=== THE PROBLEM ===
A single number is required: how many lines below include the string "earlier".

Stored items from a collection:

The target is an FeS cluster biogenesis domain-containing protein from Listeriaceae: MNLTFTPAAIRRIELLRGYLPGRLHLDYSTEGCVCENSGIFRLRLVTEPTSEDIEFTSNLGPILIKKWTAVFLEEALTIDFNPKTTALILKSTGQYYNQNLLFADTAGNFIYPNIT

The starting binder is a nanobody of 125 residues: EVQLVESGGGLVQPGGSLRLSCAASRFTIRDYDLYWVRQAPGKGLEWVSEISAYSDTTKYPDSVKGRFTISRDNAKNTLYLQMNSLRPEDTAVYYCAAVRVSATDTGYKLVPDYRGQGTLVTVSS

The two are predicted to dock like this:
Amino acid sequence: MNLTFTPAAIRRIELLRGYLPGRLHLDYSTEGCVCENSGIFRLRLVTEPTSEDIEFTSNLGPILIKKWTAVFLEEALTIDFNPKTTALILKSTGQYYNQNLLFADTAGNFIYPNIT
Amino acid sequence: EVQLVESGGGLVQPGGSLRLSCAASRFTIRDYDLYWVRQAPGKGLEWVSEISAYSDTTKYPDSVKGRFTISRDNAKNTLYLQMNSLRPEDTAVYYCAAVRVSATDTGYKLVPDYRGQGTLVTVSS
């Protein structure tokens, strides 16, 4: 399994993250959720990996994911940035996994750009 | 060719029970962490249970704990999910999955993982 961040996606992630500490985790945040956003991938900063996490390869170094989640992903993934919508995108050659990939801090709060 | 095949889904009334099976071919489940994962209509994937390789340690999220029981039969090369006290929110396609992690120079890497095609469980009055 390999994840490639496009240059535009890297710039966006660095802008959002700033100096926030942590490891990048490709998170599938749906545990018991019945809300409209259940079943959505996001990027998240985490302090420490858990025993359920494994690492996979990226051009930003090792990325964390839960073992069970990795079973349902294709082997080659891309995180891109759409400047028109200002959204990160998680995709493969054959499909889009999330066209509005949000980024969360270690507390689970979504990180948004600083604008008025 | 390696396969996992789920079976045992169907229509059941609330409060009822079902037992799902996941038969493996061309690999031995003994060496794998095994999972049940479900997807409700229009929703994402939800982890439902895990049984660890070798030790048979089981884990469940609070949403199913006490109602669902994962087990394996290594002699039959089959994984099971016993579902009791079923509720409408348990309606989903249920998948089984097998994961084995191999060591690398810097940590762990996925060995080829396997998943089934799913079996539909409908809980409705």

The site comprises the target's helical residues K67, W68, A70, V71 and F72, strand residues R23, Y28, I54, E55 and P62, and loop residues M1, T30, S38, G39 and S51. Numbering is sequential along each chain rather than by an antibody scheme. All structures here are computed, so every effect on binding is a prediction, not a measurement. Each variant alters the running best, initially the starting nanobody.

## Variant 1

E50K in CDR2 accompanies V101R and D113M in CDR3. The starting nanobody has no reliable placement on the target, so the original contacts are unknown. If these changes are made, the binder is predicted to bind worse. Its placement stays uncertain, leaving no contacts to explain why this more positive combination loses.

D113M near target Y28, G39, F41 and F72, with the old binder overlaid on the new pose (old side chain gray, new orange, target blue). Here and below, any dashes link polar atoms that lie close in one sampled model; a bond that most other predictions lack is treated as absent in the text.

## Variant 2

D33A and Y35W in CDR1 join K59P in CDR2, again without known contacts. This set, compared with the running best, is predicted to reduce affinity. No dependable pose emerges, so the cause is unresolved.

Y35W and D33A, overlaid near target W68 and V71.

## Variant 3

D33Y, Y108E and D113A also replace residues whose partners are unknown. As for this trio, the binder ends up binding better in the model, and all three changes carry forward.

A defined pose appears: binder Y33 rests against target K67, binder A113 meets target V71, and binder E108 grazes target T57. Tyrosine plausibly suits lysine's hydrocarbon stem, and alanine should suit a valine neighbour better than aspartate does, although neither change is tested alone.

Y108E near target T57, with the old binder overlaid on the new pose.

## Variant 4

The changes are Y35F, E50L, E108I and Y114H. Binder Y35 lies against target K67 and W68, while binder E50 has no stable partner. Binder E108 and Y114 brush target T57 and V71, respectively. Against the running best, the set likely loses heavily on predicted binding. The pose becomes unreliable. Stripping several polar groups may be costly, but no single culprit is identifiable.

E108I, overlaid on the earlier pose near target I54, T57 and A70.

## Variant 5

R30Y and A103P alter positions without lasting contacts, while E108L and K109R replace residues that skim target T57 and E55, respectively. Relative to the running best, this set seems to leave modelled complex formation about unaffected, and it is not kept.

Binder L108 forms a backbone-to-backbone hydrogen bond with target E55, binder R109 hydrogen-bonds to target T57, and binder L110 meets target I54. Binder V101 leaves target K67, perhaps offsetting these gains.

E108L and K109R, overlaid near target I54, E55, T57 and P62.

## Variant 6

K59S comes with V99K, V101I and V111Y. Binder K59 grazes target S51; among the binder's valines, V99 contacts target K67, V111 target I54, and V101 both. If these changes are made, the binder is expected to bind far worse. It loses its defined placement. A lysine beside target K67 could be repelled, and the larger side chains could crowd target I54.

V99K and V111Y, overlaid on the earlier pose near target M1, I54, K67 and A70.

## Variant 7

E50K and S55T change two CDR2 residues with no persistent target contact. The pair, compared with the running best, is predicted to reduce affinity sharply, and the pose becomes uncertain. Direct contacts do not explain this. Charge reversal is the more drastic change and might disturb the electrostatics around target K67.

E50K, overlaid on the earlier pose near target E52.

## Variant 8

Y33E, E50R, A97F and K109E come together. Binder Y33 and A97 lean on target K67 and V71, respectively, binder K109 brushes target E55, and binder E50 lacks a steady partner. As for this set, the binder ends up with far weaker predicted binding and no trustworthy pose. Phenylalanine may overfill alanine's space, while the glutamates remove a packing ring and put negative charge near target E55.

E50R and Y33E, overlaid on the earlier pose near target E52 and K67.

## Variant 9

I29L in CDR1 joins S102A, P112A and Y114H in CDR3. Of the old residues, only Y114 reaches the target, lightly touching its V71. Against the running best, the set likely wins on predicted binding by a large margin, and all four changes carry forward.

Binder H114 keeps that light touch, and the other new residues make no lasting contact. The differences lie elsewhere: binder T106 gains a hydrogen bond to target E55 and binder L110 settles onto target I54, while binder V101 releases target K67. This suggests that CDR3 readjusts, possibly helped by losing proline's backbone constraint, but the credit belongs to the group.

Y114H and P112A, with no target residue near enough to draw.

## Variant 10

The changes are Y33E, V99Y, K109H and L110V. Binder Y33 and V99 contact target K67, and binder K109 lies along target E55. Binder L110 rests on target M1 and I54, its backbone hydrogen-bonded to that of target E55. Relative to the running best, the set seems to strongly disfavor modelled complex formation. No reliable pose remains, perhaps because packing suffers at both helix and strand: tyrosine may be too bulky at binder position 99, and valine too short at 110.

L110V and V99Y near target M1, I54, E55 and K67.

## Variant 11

=== RESPONSE BOX ===
4